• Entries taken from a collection

□ □ □ □

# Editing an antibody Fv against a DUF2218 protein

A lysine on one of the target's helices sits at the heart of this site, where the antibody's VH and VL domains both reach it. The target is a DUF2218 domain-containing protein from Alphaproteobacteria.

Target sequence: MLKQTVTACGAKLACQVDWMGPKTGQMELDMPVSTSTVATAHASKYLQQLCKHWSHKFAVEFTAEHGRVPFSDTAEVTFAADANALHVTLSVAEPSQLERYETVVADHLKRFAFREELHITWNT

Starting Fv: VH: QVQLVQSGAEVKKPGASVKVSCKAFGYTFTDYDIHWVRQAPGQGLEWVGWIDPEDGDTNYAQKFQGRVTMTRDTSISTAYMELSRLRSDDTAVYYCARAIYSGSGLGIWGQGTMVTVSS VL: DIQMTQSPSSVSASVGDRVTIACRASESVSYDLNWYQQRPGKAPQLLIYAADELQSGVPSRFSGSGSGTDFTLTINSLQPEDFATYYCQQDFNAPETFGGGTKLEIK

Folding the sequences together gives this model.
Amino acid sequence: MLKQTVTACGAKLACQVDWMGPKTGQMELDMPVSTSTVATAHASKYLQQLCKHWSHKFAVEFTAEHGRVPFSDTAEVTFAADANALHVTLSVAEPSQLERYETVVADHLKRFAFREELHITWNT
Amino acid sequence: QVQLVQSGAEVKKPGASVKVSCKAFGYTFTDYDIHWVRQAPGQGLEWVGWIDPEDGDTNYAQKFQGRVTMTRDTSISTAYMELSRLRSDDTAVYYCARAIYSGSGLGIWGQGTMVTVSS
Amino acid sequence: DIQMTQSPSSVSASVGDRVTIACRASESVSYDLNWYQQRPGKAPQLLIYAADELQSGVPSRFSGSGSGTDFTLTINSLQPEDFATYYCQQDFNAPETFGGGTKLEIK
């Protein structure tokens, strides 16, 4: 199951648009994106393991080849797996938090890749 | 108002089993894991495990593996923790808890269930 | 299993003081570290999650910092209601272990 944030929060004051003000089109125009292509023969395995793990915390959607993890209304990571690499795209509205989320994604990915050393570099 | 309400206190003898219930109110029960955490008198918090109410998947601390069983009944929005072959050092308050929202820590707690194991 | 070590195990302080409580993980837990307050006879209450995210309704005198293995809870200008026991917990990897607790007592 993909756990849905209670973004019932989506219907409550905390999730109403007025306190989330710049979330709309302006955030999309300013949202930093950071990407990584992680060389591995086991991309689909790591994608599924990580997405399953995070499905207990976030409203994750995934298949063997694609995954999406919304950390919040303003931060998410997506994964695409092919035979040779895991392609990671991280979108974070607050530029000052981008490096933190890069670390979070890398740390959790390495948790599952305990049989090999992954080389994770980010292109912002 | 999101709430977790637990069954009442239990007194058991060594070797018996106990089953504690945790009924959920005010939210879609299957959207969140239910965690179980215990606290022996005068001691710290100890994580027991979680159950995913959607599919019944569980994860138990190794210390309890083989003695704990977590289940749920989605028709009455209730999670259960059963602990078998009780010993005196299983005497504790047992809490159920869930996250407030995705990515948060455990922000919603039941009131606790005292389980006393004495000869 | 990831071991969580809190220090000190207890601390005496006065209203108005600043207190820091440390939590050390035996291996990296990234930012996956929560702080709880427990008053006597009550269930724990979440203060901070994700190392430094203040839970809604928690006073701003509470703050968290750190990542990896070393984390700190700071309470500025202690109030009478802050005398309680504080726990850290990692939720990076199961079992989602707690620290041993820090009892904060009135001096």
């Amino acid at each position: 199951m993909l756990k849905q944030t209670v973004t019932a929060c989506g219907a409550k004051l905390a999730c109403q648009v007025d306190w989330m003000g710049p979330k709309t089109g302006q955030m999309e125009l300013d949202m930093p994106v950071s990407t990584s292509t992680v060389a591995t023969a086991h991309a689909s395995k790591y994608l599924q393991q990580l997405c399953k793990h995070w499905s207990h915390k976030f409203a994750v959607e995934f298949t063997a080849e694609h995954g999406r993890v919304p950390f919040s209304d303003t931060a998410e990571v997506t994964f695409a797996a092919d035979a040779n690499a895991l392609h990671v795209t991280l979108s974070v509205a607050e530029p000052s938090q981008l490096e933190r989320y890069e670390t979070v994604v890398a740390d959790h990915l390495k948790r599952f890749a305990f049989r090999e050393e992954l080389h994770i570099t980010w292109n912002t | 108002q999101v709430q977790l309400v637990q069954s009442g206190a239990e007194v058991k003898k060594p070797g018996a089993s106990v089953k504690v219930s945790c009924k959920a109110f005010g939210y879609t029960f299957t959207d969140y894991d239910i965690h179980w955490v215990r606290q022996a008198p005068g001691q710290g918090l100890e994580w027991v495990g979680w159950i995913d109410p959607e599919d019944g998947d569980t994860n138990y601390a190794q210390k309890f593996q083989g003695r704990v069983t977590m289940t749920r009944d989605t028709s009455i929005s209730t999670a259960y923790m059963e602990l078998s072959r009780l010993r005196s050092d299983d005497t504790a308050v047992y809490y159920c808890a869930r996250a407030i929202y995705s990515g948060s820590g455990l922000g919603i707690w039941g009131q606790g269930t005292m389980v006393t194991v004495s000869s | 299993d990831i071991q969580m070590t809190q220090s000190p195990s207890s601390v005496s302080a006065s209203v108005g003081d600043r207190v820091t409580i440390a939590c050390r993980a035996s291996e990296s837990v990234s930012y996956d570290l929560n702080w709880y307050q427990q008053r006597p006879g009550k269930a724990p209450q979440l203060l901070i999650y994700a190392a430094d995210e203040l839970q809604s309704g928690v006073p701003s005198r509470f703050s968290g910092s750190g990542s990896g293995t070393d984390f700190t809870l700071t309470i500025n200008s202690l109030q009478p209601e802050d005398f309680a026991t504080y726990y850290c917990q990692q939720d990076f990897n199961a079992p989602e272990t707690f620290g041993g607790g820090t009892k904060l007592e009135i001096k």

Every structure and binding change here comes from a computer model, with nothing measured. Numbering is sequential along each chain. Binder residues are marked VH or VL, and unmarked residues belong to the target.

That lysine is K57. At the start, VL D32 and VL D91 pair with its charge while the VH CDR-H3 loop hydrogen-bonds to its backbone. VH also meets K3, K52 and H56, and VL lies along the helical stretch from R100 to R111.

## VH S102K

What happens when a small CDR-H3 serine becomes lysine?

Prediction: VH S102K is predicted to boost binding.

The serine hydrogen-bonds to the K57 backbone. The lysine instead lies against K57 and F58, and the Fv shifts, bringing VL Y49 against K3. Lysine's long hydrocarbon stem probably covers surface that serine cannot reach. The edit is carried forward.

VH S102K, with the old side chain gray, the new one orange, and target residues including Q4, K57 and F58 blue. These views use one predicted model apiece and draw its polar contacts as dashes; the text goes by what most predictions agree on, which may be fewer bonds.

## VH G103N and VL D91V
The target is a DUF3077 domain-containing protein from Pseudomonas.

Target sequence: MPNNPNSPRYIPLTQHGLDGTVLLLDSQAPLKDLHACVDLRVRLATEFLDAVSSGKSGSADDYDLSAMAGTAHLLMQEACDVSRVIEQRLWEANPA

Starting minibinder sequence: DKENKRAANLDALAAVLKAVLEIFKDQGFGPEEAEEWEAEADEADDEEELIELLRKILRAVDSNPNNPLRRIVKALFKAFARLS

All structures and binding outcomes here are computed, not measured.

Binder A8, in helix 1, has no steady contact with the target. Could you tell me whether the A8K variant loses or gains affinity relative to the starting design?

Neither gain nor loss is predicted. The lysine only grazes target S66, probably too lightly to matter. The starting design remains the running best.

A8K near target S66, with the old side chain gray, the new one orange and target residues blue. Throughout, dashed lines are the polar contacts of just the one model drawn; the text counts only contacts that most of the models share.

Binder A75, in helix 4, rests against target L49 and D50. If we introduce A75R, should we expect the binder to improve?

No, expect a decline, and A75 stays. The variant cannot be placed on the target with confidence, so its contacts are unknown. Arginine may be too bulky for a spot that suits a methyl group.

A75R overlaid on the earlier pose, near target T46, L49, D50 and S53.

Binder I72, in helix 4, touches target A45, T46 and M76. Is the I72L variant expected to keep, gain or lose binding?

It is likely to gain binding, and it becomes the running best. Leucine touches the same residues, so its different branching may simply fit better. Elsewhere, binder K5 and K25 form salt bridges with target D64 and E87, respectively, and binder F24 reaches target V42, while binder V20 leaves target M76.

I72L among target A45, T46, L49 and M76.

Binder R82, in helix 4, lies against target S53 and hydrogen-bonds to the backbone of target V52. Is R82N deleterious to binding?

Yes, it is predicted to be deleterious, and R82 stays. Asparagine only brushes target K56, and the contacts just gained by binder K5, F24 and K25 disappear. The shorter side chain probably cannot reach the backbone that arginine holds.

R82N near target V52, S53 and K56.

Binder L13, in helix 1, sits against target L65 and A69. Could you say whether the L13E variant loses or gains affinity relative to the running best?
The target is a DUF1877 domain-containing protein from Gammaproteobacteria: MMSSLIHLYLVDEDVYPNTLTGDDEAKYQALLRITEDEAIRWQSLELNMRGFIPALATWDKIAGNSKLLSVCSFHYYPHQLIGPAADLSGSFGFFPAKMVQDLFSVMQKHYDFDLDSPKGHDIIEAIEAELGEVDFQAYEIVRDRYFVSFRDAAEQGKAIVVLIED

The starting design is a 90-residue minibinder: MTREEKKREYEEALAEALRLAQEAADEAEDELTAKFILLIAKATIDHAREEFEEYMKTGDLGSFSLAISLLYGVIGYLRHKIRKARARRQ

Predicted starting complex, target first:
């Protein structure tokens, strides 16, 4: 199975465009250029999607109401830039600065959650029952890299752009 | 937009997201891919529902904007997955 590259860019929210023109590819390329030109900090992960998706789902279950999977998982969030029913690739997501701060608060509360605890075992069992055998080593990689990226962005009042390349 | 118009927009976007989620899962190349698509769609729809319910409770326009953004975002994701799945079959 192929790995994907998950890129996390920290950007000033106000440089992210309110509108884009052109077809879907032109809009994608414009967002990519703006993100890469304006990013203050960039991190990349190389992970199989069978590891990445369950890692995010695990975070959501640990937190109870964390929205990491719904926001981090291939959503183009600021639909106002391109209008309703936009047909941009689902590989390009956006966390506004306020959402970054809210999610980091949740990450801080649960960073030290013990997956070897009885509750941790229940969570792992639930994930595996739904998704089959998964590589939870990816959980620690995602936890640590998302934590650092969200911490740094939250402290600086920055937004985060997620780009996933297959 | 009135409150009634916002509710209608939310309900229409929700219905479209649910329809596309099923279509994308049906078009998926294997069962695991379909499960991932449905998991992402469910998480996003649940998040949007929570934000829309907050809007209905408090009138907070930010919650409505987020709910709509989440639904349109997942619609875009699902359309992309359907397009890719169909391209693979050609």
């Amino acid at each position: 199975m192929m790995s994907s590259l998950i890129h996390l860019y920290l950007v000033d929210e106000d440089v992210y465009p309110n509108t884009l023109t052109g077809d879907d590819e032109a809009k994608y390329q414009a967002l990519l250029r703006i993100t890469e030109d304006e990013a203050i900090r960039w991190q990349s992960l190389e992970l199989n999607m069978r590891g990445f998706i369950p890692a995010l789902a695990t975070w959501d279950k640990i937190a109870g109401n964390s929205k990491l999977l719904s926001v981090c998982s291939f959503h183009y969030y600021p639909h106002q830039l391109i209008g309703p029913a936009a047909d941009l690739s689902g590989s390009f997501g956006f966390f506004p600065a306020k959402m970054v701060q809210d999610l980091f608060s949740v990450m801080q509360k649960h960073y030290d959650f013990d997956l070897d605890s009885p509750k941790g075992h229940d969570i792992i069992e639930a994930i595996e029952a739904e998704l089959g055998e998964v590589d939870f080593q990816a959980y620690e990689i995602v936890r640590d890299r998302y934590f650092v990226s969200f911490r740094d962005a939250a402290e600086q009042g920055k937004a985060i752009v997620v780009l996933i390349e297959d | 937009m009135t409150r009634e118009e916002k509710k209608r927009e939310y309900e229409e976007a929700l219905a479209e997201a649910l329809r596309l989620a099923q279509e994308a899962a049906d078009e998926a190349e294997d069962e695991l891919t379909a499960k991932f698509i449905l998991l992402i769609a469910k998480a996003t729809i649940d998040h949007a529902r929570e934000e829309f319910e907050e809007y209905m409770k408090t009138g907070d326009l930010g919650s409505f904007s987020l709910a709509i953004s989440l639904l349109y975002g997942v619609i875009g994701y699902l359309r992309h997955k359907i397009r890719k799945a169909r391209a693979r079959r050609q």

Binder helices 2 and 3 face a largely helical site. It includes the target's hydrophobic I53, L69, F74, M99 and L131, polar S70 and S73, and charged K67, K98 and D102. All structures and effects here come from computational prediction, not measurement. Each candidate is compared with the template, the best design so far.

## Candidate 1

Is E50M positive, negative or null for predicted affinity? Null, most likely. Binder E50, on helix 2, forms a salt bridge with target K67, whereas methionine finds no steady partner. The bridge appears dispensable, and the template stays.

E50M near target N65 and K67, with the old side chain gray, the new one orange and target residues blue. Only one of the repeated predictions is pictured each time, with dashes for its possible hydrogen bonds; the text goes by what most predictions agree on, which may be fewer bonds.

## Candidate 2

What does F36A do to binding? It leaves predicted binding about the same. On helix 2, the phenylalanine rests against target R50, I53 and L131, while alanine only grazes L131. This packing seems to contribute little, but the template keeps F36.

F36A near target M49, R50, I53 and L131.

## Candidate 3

□ □ □ □

• TASK OBJECTIVE
Starting from the top of the records and ending at the line that contains "A lysine on", repeat each line exactly and return only those lines.

• SOLUTION TO THE EXERCISE
# Editing an antibody Fv against a DUF2218 protein

A lysine on one of the target's helices sits at the heart of this site, where the antibody's VH and VL domains both reach it. The target is a DUF2218 domain-containing protein from Alphaproteobacteria.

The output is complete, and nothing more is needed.